Chinese solar panels have been flooding the European market in recent years. That is good news for consumers, because the price of panels has fallen sharply. But European producers are having great difficulty selling their panels due to the surplus of cheaper Chinese products.
According to the European trade association of solar panel manufacturers ESMC, there are currently 140 to 170 million Chinese panels in European ports and warehouses. That is enough for 70 to 85 gigawatts of production capacity. For comparison: in 2023, 56 gigawatts of production capacity with solar panels were installed.
In short, there is now more in storage than can be installed in a year. The supply of new panels also remains high.
High production costs of solar panels
The Swiss company Meyer Burger, one of the largest European manufacturers of solar panels, decided in January to move production to Germany Unpleasant move to the United States. Reason: too high production costs.
Two important Norwegian producers of wafers, the most important part of solar panels, have stopped making them. Also among the approximately one hundred and fifty panel manufacturers in Europe there is a battlefield going on.
Bankruptcies are looming
The European producers, united in the ESMC, think that half of the production capacity in Europe will disappear in the next eight weeks. Due to energy prices that are four to six times higher in Europe than in the United States and China, the power-hungry production of panels is much more expensive here.
In the US and China, costs are lower because production uses much more cheap, but polluting, gas and coal. Taxes in the countries are also lower.
Exasun saw no recovery
The Dutch Exasun closed at the end of January bankrupt. The company, which currently has 26 employees in a factory in The Hague, sees competition from China as the main cause, says co-founder Jan-Jaap van Os. Founded in 2015, it is the oldest solar panel manufacturer in the Netherlands.

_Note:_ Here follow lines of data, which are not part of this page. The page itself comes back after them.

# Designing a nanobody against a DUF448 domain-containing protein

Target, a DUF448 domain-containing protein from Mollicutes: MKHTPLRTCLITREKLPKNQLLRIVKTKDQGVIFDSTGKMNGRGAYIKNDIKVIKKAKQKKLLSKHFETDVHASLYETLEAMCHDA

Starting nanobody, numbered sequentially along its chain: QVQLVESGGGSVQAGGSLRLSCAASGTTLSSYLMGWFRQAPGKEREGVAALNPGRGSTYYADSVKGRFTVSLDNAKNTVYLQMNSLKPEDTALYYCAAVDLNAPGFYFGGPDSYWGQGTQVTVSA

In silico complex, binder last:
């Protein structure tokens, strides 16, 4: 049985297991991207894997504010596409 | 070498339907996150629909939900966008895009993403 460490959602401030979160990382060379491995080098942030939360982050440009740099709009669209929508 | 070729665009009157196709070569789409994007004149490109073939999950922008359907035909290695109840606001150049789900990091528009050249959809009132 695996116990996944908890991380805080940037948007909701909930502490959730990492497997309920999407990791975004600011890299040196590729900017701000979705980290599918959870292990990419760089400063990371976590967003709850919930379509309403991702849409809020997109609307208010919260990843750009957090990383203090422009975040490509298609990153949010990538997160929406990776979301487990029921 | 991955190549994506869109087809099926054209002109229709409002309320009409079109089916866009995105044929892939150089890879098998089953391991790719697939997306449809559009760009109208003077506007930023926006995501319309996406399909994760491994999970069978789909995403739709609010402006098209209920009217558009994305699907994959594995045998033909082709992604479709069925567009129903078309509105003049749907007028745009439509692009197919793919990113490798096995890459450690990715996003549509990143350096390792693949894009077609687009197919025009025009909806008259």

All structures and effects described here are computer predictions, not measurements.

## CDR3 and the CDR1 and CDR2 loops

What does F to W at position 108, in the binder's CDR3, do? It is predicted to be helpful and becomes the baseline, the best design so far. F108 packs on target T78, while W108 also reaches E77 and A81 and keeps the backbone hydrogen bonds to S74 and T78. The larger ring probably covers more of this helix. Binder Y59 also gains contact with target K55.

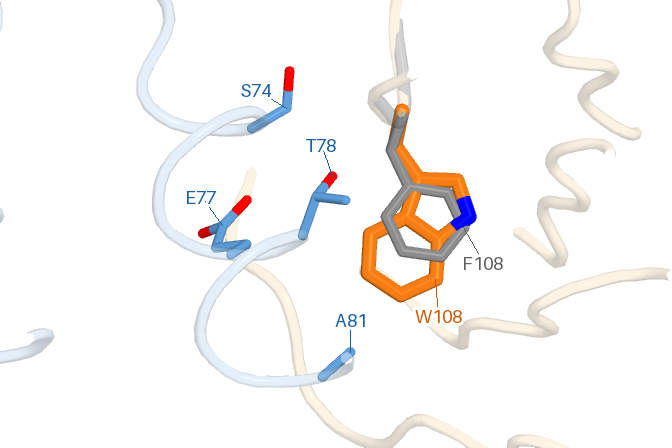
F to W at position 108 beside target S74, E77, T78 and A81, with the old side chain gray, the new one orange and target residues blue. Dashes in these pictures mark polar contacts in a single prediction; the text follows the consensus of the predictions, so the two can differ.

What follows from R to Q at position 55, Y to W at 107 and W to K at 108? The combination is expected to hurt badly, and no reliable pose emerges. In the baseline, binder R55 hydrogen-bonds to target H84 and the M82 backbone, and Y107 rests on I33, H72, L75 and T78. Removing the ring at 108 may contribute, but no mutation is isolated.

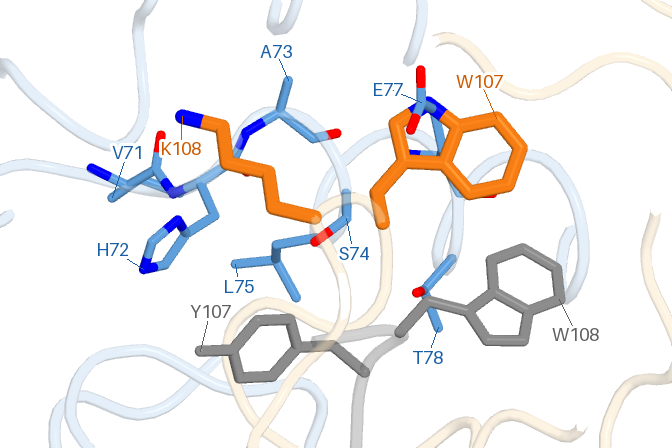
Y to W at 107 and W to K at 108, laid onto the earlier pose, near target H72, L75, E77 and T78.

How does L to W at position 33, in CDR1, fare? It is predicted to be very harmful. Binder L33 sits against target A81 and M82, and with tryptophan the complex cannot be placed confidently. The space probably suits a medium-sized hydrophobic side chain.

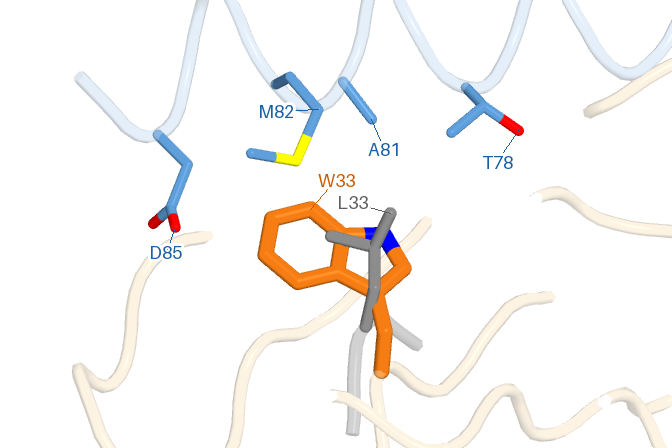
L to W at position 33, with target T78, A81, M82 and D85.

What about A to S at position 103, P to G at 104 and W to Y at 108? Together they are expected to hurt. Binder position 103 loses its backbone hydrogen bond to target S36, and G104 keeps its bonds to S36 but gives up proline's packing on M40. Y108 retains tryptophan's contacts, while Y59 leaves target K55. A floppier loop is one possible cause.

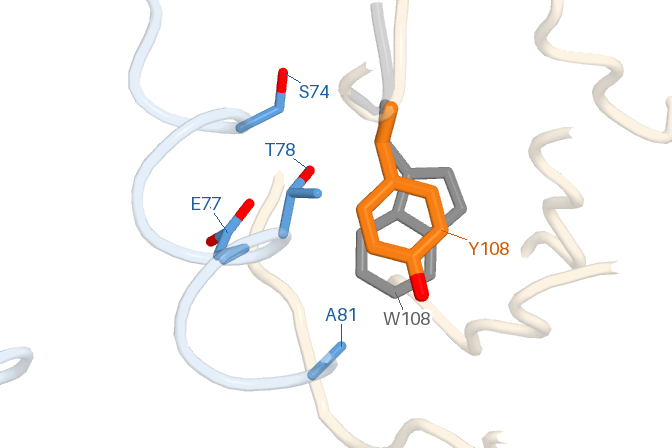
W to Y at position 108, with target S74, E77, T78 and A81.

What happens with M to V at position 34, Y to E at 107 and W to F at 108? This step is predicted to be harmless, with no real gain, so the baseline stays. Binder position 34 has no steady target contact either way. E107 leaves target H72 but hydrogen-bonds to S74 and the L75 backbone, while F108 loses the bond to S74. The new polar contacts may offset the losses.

“The virtual closing of the borders to Chinese solar panels by India and the United States created a large surplus on the European market, causing sales prices to drop by more than 50 percent. We tried for a while, including by selling less than the half of the people to work. But we saw no recovery.”
And that will not happen, Van Os predicts: “Chinese companies are many times larger and demonstrably sell at half their cost price. The European Union will not take action against this.”
The Netherlands has five other solar panel manufacturers, who are also not having an easy time, according to Van Os.
Europe is not self-sufficient with solar panels
The EU actually had big plans in 2022 to become more self-sufficient in the production of solar panels. At least 30 percent had to come from Europe. Now it is less than 5 percent.
According to Van Os, Europe is not critical enough of the Chinese. “The EU is looking closely at how we can become more circular and encourages the production of higher quality panels. But they do nothing about those cheap imports.”
Will the automotive sector also be destroyed?
According to Van Os and other market experts, energy prices for companies must be reduced. Energy is the most important cost item in the production of panels, but companies are not helped with this. “The subsidy now too often goes to the investment in setting up the factory,” says Van Os.
He believes that much more of this support should be spent on energy bills and that there should be import taxes. Europe must take action quickly, he says. “It is now the solar panel industry where companies are disappearing. But the next sector in Europe to suffer from this is the car industry.”